IF 2.8 3区 医学 Q2 GASTROENTEROLOGY & HEPATOLOGY Pub Date : 2025-08-25 DOI: 10.1002/jhbp.70000
Shunsuke Onoe, Takashi Mizuno, Nobuyuki Watanabe, Shoji Kawakatsu, Junpei Yamaguchi, Taisuke Baba, Ryusei Yamamoto, Yoshie Shimoyama, Toshio Kokuryo, Tomoki Ebata

Background

Overexpression of human epidermal growth factor receptor 2 (HER2) is a recognized prognostic marker and therapeutic target in oncology. However, its clinical significance in intraductal papillary neoplasm of the bile duct (IPNB) remains unclear.

Methods

This retrospective study reviewed patients who underwent resection for IPNB between 1998 and 2011. HER2 overexpression was evaluated by immunohistochemistry and semi-quantitatively categorized into four grades (score 0, 1+, 2+, 3+); the former two and the latter two grades defined HER2-negative and HER2-positive groups, respectively.

Results

A total of 184 IPNB cases were analyzed, of which 12 patients (6.5%) were diagnosed with HER2-positive disease. There were no significant differences between the groups in clinicopathologic characteristics such as tumor location, histologic type, or invasion depth, with the exception of superficial extension, which was significantly more frequent in the HER2-positive group.
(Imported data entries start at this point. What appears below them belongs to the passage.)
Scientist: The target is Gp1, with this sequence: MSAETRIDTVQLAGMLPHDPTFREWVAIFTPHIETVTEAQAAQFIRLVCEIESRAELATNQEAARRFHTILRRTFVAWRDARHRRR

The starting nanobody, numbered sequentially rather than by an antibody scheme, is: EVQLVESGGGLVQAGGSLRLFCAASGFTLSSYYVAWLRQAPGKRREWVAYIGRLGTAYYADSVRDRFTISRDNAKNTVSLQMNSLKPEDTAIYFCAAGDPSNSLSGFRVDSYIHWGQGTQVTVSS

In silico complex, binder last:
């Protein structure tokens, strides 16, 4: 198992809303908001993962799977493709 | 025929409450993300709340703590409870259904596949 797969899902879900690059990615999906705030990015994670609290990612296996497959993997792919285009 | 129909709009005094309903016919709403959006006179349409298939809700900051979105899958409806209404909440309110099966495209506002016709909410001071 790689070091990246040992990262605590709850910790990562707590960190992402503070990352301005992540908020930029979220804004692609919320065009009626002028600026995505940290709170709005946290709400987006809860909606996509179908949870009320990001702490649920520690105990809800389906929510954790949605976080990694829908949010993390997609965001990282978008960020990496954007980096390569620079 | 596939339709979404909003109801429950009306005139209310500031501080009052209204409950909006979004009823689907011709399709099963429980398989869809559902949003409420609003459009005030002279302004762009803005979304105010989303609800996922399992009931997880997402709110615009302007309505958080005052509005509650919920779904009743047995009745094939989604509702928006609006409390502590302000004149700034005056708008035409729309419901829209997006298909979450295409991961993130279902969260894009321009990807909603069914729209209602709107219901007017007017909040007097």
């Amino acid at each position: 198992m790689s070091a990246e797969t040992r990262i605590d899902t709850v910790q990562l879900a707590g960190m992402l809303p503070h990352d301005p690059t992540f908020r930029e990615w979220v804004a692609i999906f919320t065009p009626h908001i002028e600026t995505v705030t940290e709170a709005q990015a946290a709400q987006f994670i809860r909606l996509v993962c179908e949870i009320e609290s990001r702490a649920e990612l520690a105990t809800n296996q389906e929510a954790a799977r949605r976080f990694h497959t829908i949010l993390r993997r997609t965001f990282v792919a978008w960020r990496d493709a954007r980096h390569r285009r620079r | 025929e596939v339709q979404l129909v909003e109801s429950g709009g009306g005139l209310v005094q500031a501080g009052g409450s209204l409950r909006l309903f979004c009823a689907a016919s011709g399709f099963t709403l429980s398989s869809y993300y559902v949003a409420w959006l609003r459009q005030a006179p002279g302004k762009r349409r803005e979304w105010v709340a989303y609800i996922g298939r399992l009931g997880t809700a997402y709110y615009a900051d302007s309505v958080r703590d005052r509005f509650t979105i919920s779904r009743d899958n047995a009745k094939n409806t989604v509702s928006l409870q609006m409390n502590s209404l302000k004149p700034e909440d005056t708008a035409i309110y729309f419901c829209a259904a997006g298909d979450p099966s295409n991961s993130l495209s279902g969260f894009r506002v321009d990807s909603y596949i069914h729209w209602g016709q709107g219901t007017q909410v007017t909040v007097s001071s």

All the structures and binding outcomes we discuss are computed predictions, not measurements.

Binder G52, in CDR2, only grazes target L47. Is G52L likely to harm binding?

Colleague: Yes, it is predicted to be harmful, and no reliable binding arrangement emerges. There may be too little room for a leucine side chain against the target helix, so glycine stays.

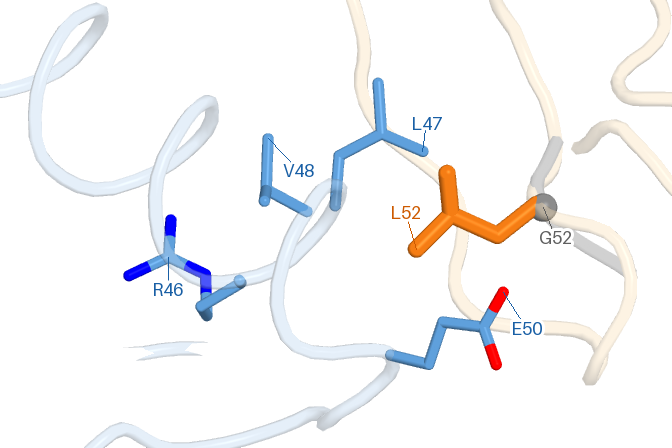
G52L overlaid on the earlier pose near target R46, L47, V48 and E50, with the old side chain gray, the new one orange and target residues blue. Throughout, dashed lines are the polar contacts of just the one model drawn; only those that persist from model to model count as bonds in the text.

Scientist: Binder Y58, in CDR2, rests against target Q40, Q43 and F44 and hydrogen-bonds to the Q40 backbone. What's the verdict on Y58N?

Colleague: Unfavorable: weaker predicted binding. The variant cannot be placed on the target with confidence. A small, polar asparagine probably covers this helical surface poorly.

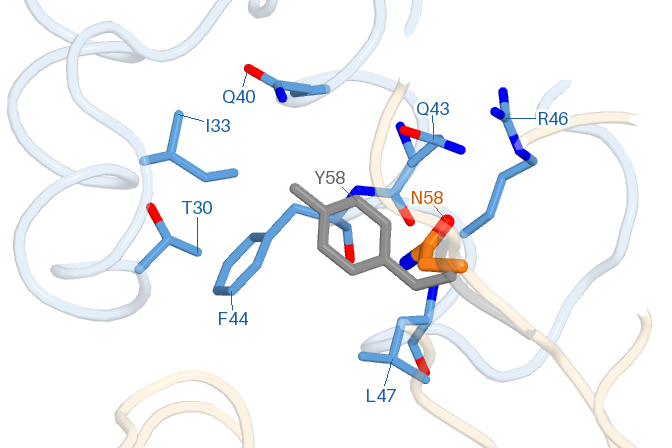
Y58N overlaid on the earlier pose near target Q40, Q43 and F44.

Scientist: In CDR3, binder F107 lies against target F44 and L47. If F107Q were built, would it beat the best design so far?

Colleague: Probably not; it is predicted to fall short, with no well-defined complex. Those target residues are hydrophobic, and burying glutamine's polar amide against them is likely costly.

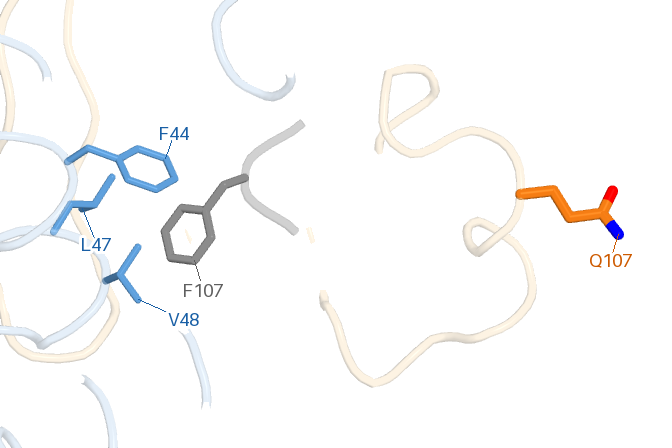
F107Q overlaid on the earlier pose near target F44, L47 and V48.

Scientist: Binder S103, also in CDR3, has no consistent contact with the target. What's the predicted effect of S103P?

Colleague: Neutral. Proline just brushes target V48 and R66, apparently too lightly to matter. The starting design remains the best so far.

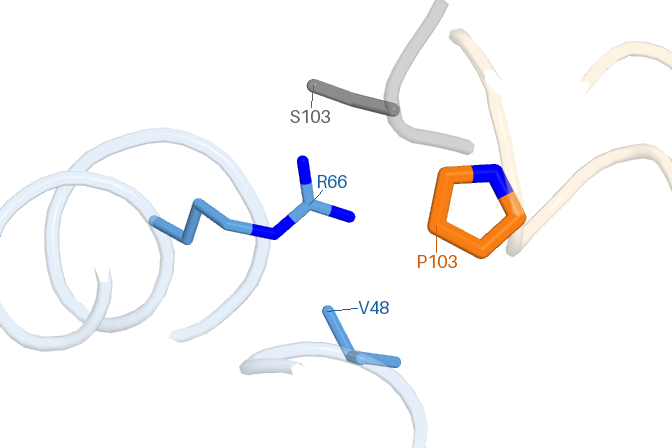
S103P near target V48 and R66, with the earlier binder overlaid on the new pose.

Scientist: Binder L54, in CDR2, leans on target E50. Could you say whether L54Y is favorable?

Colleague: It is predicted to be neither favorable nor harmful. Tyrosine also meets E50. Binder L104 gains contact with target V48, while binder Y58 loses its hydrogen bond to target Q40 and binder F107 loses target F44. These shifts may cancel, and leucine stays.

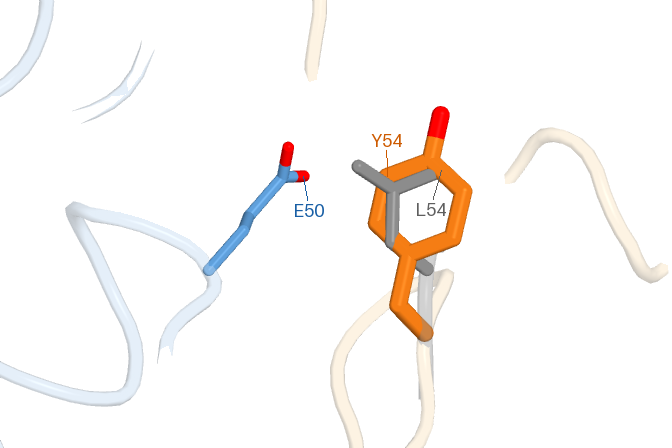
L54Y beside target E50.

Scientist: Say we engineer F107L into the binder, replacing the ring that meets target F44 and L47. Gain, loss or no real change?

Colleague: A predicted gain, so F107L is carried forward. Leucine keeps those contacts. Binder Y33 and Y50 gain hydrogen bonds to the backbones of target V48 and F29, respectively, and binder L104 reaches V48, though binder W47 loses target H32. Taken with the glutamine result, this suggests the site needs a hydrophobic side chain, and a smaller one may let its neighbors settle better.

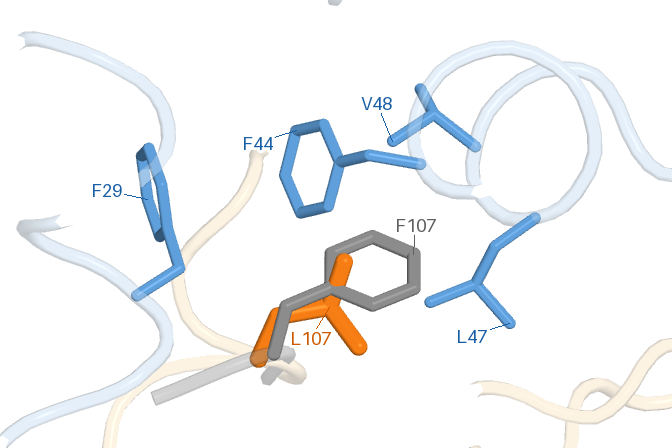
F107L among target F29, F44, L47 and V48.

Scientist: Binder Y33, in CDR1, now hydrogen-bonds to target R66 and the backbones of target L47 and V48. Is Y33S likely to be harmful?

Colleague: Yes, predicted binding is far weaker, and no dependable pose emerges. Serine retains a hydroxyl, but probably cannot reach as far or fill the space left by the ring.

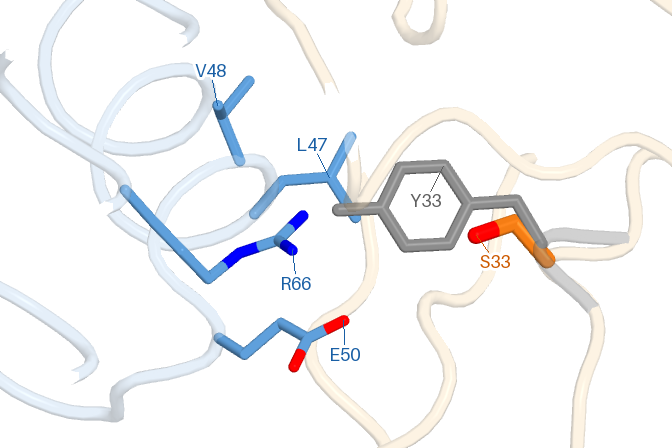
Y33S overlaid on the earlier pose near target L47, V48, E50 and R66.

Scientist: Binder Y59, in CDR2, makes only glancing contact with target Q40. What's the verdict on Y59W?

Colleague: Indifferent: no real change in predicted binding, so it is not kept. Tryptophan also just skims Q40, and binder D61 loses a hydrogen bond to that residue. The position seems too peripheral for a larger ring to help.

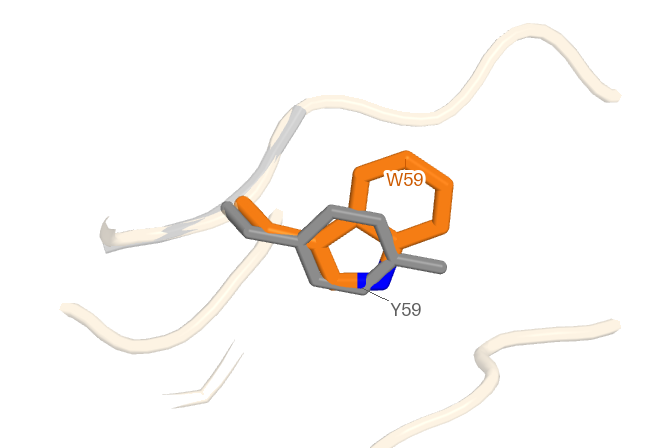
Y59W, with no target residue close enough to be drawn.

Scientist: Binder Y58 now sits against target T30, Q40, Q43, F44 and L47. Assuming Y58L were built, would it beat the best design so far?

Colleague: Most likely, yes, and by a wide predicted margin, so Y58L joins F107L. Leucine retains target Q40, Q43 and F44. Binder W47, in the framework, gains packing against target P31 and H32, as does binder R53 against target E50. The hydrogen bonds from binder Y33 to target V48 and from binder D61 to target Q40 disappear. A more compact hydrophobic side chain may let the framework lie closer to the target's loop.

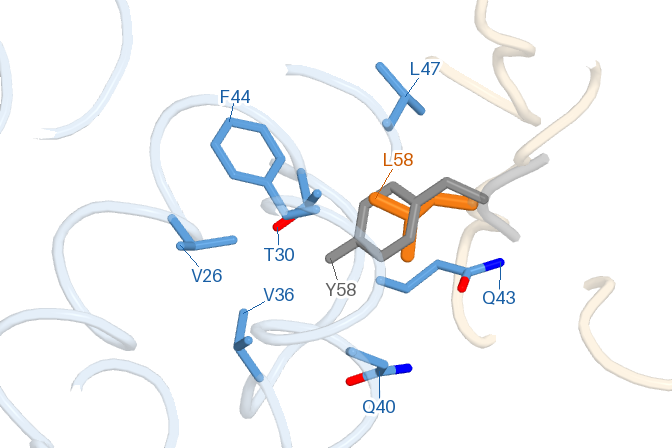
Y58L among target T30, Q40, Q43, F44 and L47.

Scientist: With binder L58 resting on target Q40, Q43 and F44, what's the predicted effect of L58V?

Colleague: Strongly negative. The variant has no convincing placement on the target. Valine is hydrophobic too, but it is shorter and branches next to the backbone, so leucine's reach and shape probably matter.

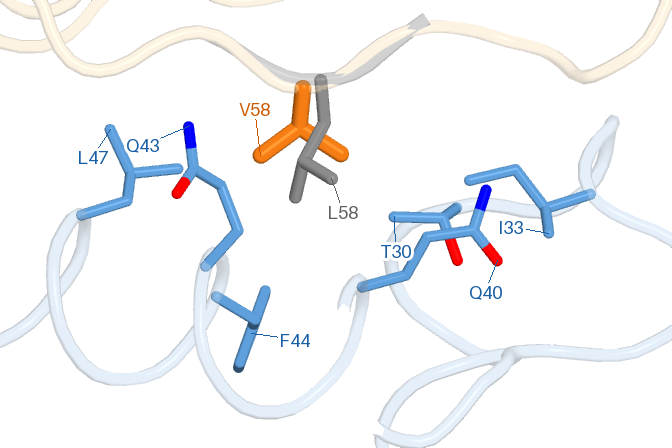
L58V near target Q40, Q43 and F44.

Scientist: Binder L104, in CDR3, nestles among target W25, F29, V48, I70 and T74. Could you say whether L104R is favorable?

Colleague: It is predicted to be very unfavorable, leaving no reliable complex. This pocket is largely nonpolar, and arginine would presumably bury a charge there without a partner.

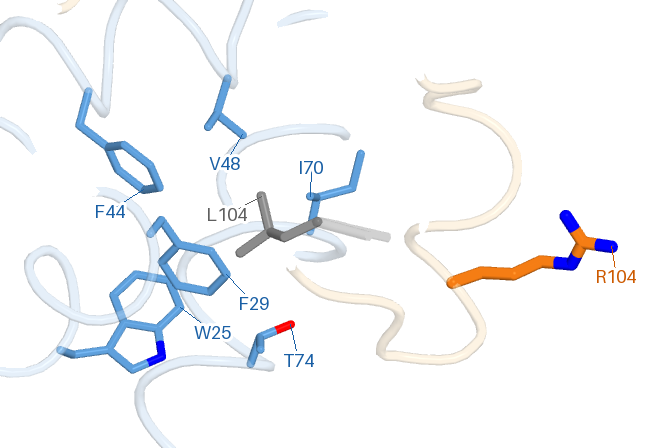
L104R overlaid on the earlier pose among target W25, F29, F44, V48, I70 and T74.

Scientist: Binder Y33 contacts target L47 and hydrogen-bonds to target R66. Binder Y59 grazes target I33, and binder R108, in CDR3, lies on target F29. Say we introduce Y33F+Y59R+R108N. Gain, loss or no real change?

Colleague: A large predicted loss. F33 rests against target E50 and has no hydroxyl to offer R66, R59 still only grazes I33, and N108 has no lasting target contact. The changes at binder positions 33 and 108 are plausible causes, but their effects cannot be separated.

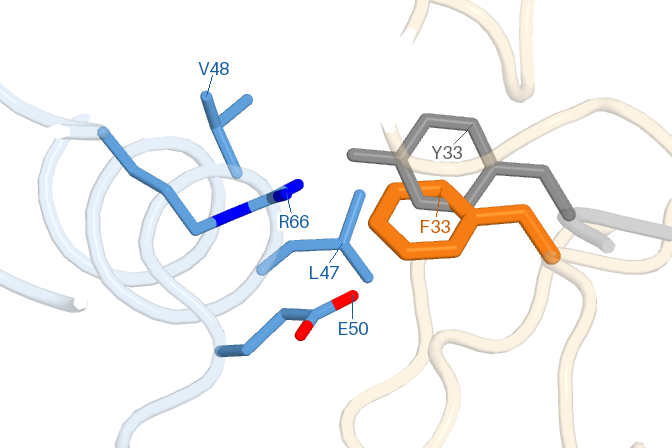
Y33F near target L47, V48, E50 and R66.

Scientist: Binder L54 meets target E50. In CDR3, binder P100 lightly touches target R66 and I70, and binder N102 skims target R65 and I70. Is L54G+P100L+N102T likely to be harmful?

The HER2-positive group demonstrated significantly worse overall survival than the HER2-negative group (25% vs. 49% at 5 years, p = 0.030). In multivariable analysis, HER2 positivity, age ≥ 70, percutaneous transhepatic biliary drainage, nodal metastasis, and positive margin status were identified as independent prognostic factors.

Conclusion

HER2 overexpression is an independent biologic marker for unfavorable survival, though infrequent in IPNB.

背景:人表皮生长因子受体2 (HER2)的过表达是公认的肿瘤预后标志物和治疗靶点。然而,其在胆管内乳头状瘤(IPNB)中的临床意义尚不清楚。方法:本回顾性研究回顾了1998年至2011年间接受IPNB切除术的患者。免疫组化评价HER2过表达,半定量分为0、1+、2+、3+ 4个等级;前两个分级和后两个分级分别定义her2阴性组和her2阳性组。结果:共分析184例IPNB,其中12例(6.5%)诊断为her2阳性疾病。两组间在肿瘤位置、组织学类型、侵袭深度等临床病理特征上均无显著差异,但her2阳性组明显多发于浅表延伸。her2阳性组的总生存率明显低于her2阴性组(5年生存率为25% vs. 49%, p = 0.030)。在多变量分析中,HER2阳性,年龄≥70岁,经皮经肝胆道引流,淋巴结转移和阳性边缘状态被确定为独立的预后因素。结论:HER2过表达是不利生存的独立生物学标志物,尽管在IPNB中并不常见。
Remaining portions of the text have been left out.